According to Lowell, borders between startups and large institutions are increasingly blurring.

“Robo-advisors like Betterment and Wealthfront, what do you call that? Are they startups, or are they enterprises? They have hundreds of thousands of customers, they have billions of assets. They’re looking more and more like Enterprise customers.”

At the same time, Lowell mentions big insurance companies that have their FinTech squads and teams building financial tools. Quovo’s offering has become part of these tools. Thus, Lowell considers these enterprises as akin to FinTech startups.

“I’d say that the biggest difference, if I had to [cite] one, is vendor management and procurement that is obviously a stated function [of] an enterprise, while it generally is more ad hoc at a FinTech company.”

The need for maintainability

Quovo aggregates data about bank accounts, investments, credit cards, insurance, student loans, etc. Unlike most startups, which think mostly about new features, Quovo expends a great deal of effort on maintaining the built infrastructure and technology.

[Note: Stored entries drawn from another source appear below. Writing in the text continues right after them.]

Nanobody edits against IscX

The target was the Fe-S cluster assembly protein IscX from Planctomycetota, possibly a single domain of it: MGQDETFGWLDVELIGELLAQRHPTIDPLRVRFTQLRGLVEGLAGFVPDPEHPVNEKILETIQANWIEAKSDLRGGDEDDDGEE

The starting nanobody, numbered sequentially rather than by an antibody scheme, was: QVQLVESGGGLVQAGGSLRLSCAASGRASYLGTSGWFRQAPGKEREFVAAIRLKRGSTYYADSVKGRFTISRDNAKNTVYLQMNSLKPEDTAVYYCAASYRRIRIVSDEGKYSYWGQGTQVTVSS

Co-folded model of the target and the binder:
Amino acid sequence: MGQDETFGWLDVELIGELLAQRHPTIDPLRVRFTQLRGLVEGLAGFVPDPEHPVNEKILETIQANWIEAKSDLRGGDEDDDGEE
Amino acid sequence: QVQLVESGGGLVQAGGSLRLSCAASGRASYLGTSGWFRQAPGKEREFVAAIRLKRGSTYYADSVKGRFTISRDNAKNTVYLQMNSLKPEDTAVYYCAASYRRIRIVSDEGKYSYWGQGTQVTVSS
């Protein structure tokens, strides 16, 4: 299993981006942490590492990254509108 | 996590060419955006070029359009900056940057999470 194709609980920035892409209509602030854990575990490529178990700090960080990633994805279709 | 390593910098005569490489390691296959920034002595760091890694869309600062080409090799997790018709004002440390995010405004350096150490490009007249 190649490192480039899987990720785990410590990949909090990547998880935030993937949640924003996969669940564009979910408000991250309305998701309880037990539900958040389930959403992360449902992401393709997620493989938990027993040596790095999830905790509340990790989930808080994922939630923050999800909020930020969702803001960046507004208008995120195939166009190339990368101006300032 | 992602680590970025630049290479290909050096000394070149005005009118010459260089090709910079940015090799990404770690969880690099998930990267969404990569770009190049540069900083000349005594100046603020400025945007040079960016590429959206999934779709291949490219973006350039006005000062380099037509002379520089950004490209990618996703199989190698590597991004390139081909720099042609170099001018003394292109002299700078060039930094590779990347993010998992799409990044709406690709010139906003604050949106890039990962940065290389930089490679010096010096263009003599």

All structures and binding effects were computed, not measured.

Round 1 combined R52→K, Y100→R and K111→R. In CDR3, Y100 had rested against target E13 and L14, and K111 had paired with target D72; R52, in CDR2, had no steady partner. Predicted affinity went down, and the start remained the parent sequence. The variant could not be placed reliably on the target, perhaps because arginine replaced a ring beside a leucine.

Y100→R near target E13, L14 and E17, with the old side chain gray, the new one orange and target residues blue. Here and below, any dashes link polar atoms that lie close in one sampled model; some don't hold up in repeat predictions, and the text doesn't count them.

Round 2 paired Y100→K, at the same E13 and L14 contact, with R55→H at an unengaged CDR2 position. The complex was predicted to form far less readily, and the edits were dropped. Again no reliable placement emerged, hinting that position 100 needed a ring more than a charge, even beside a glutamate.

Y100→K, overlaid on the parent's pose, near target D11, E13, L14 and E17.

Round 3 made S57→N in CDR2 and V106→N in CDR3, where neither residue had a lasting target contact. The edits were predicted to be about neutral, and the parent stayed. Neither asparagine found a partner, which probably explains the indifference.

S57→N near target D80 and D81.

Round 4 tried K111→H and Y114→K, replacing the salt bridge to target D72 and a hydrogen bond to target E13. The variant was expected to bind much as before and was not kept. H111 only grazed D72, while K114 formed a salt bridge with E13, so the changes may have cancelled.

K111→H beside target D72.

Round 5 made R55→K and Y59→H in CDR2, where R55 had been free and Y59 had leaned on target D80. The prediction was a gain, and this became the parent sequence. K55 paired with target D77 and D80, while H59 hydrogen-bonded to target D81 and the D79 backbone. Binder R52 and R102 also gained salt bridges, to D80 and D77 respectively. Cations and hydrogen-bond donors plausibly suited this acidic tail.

“We need to stay on top of changes that happen at thousands of end institutions. We are building infrastructure, both human infrastructure, operational infrastructure, and technical infrastructure, to maintain our connectivity. We have connections based [anywhere] we need [them], but maintaining those connections, and maintaining them really quickly, is very challenging.”

Lowell states that connections must be fixed quickly to ensure that their clients don’t face service disruptions on their own platforms. According to Lowell, Quovo runs outlier reports on millions of accounts every night to identify inaccuracies, delays, and other issues.

“There is no way you can have enough people watching thousands and thousands of connections, so we need to have automated monitoring systems to tell us where to allocate our development resources to fix those broken connections.”

The best QAs are the clients: once a client finds a problem and informs Quovo about it, Quovo’s team solves it quickly and notifies both those who have discovered the issue and everyone else who has yet to do so.

Being in the middle, Quovo has the ability to ask institutions to correct their data, but they also build their own processes to deal with broken data and correct it if possible. Otherwise, the system stops sending data to Quovo’s customers until the institution in question corrects its own problems.

“Happy”/“unhappy” paths to authentication

Quovo provides account aggregation to offer a holistic 360-degree view of end users. To verify account ownership and balances, the company offers account authentication services. Lowell says:

“The three main ways to think about how we gather data is a happy path, [a] less happy path, and [an] unhappy path.”

He describes instant account verification as “the happy path.” In this case, the user authenticates at an institution with his/her credentials and Quovo is then able to retrieve the information needed to initiate an ACH process.

Since some institutions don’t make full instant authentication information available, users may need to validate an account. In this case, Quovo offers “the less happy path”—it initiates and automatically verifies microdeposits using its aggregation technology to parse an account’s transaction history for the receipt of the test deposits.